Starting with the line with "G to H at position 31 near" in the entries below and going on through the line with "Y to E at position 46, beside A116.", output every line exactly and nothing more. No pictures.

Data for this task START

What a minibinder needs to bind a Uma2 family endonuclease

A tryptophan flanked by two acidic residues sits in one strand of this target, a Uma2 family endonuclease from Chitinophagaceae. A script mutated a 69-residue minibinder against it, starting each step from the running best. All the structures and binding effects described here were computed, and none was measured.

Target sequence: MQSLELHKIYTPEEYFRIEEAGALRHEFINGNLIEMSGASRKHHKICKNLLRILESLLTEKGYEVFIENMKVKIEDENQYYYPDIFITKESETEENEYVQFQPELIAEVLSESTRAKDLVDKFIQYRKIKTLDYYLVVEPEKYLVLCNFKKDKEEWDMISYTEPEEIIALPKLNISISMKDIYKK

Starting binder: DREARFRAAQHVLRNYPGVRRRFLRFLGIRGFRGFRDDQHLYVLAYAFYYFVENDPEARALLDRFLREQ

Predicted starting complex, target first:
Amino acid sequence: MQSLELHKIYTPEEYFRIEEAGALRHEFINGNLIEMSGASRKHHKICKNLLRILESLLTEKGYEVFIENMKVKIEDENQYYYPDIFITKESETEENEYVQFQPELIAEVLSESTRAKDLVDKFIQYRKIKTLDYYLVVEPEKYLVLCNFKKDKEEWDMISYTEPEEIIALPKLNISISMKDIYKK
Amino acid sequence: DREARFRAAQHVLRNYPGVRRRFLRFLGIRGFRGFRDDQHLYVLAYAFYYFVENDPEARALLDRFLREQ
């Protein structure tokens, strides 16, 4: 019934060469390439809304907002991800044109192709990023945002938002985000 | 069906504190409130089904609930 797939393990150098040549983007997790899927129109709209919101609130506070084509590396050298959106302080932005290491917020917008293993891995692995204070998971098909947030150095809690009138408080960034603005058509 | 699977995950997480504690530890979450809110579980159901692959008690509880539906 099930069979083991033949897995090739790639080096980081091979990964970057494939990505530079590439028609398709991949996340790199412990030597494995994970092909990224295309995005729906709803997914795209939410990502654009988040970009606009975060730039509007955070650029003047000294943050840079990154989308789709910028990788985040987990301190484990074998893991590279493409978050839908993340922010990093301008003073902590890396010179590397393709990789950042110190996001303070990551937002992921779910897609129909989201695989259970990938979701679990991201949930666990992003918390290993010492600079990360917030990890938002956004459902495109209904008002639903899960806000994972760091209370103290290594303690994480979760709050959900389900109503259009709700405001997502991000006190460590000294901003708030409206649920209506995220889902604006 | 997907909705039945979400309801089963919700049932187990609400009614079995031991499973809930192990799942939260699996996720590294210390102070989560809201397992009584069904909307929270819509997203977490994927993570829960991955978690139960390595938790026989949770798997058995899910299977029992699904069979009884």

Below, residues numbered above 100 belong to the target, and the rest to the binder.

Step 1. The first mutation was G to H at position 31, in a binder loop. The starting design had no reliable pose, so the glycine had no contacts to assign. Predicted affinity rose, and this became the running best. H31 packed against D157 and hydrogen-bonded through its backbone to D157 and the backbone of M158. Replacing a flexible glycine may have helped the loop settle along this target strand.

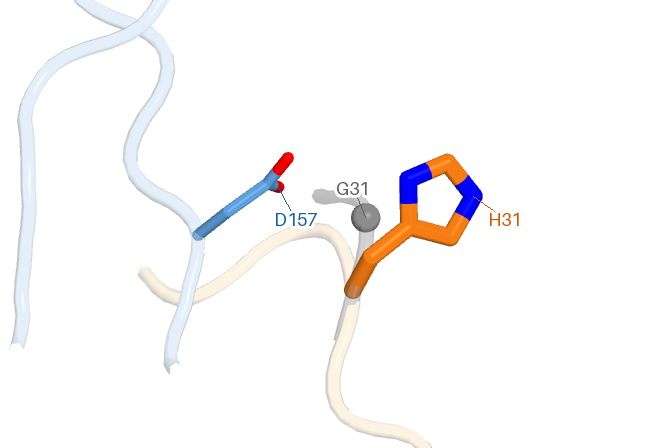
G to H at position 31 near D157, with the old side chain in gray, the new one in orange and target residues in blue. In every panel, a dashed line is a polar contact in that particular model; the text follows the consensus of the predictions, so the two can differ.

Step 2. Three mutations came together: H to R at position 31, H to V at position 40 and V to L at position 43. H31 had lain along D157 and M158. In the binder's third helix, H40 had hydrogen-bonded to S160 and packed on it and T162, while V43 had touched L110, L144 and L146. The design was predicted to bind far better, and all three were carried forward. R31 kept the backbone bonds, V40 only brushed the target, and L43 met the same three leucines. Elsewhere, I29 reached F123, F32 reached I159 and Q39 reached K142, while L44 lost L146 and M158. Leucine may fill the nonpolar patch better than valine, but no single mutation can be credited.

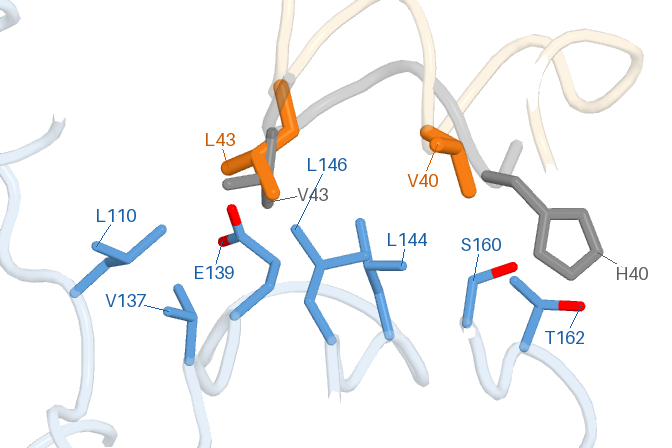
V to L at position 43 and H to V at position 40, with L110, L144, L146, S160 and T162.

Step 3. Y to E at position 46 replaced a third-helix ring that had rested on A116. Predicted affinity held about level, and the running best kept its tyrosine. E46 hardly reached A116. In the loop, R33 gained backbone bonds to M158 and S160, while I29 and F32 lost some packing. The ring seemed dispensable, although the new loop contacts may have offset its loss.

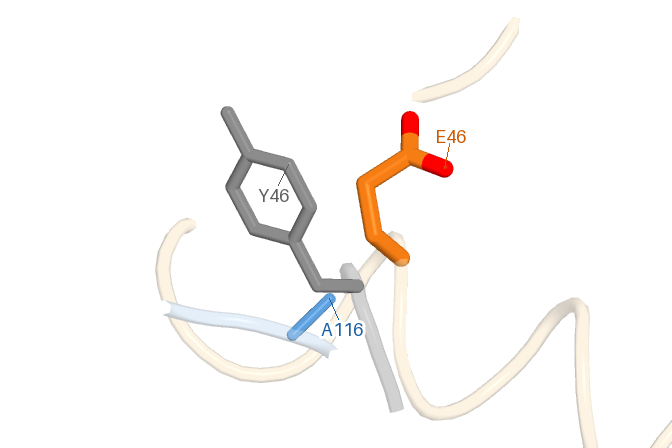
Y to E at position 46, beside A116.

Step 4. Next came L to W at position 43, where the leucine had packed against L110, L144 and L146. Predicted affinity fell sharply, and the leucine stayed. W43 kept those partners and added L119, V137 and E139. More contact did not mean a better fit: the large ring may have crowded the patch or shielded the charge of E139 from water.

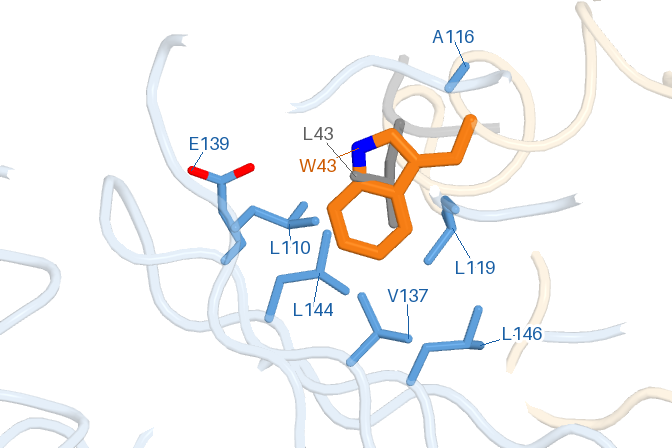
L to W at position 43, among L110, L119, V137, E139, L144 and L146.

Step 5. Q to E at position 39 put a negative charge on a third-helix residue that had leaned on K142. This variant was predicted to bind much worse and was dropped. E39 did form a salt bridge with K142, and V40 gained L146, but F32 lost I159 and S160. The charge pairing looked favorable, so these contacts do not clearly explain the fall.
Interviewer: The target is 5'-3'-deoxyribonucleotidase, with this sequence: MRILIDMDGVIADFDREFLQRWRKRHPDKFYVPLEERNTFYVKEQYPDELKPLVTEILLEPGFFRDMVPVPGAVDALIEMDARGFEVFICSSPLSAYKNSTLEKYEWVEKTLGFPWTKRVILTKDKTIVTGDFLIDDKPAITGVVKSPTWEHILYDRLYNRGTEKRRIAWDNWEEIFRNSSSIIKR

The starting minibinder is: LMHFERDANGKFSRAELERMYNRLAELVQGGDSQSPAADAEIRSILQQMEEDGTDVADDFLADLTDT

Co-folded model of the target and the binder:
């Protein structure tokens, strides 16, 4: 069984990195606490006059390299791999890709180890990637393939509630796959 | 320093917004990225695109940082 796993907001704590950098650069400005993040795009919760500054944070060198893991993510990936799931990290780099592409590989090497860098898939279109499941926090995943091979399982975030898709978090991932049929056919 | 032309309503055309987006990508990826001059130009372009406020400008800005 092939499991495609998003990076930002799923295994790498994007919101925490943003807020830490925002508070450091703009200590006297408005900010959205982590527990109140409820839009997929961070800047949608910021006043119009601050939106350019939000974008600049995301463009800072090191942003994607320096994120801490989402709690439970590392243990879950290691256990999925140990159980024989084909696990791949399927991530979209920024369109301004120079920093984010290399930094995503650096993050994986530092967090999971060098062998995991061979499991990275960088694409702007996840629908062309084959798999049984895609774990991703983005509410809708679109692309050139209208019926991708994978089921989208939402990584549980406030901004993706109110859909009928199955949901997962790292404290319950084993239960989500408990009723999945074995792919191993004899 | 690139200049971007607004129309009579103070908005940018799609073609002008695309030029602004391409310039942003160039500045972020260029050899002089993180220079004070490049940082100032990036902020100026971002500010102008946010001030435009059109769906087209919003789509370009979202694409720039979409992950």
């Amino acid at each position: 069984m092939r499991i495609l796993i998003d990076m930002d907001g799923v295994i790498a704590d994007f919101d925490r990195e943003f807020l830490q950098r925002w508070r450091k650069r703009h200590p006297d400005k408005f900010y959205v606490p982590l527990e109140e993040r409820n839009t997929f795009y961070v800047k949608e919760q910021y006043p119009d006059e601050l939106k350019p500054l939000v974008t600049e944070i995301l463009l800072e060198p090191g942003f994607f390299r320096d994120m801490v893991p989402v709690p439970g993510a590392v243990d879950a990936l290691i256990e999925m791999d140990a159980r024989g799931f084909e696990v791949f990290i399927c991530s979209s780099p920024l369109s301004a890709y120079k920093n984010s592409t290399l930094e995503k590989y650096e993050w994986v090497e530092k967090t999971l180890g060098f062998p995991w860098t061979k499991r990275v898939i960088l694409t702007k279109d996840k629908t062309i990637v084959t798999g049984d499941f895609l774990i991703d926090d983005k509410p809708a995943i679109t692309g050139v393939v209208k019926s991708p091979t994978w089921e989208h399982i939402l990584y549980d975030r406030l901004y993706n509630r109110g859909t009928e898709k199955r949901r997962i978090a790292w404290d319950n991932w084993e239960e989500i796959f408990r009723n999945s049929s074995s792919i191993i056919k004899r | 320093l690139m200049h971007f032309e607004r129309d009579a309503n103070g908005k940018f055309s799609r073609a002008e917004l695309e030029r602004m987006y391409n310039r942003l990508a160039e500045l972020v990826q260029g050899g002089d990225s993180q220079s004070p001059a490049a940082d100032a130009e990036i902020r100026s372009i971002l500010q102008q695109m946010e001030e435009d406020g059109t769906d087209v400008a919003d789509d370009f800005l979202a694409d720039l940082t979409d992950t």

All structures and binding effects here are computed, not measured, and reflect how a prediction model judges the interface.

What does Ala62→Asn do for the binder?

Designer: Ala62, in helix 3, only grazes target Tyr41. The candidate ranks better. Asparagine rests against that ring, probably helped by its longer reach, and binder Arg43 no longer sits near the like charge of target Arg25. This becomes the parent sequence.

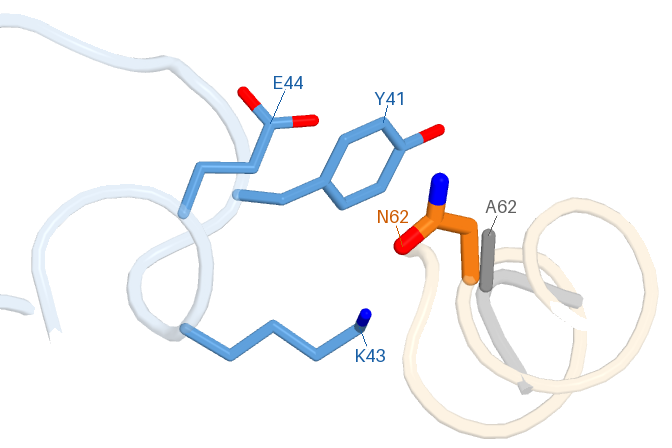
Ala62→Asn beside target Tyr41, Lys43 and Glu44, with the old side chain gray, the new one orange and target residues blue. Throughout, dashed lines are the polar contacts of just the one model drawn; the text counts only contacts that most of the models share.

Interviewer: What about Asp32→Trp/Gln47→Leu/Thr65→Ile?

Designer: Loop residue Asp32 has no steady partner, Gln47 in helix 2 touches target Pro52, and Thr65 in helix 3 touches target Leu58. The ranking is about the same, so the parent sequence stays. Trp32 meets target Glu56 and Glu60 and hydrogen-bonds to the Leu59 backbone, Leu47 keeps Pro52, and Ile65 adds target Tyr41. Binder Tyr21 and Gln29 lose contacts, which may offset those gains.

Data for this task END

▸ **Problem solution**:
G to H at position 31 near D157, with the old side chain in gray, the new one in orange and target residues in blue. In every panel, a dashed line is a polar contact in that particular model; the text follows the consensus of the predictions, so the two can differ.

Step 2. Three mutations came together: H to R at position 31, H to V at position 40 and V to L at position 43. H31 had lain along D157 and M158. In the binder's third helix, H40 had hydrogen-bonded to S160 and packed on it and T162, while V43 had touched L110, L144 and L146. The design was predicted to bind far better, and all three were carried forward. R31 kept the backbone bonds, V40 only brushed the target, and L43 met the same three leucines. Elsewhere, I29 reached F123, F32 reached I159 and Q39 reached K142, while L44 lost L146 and M158. Leucine may fill the nonpolar patch better than valine, but no single mutation can be credited.

V to L at position 43 and H to V at position 40, with L110, L144, L146, S160 and T162.

Step 3. Y to E at position 46 replaced a third-helix ring that had rested on A116. Predicted affinity held about level, and the running best kept its tyrosine. E46 hardly reached A116. In the loop, R33 gained backbone bonds to M158 and S160, while I29 and F32 lost some packing. The ring seemed dispensable, although the new loop contacts may have offset its loss.

Y to E at position 46, beside A116.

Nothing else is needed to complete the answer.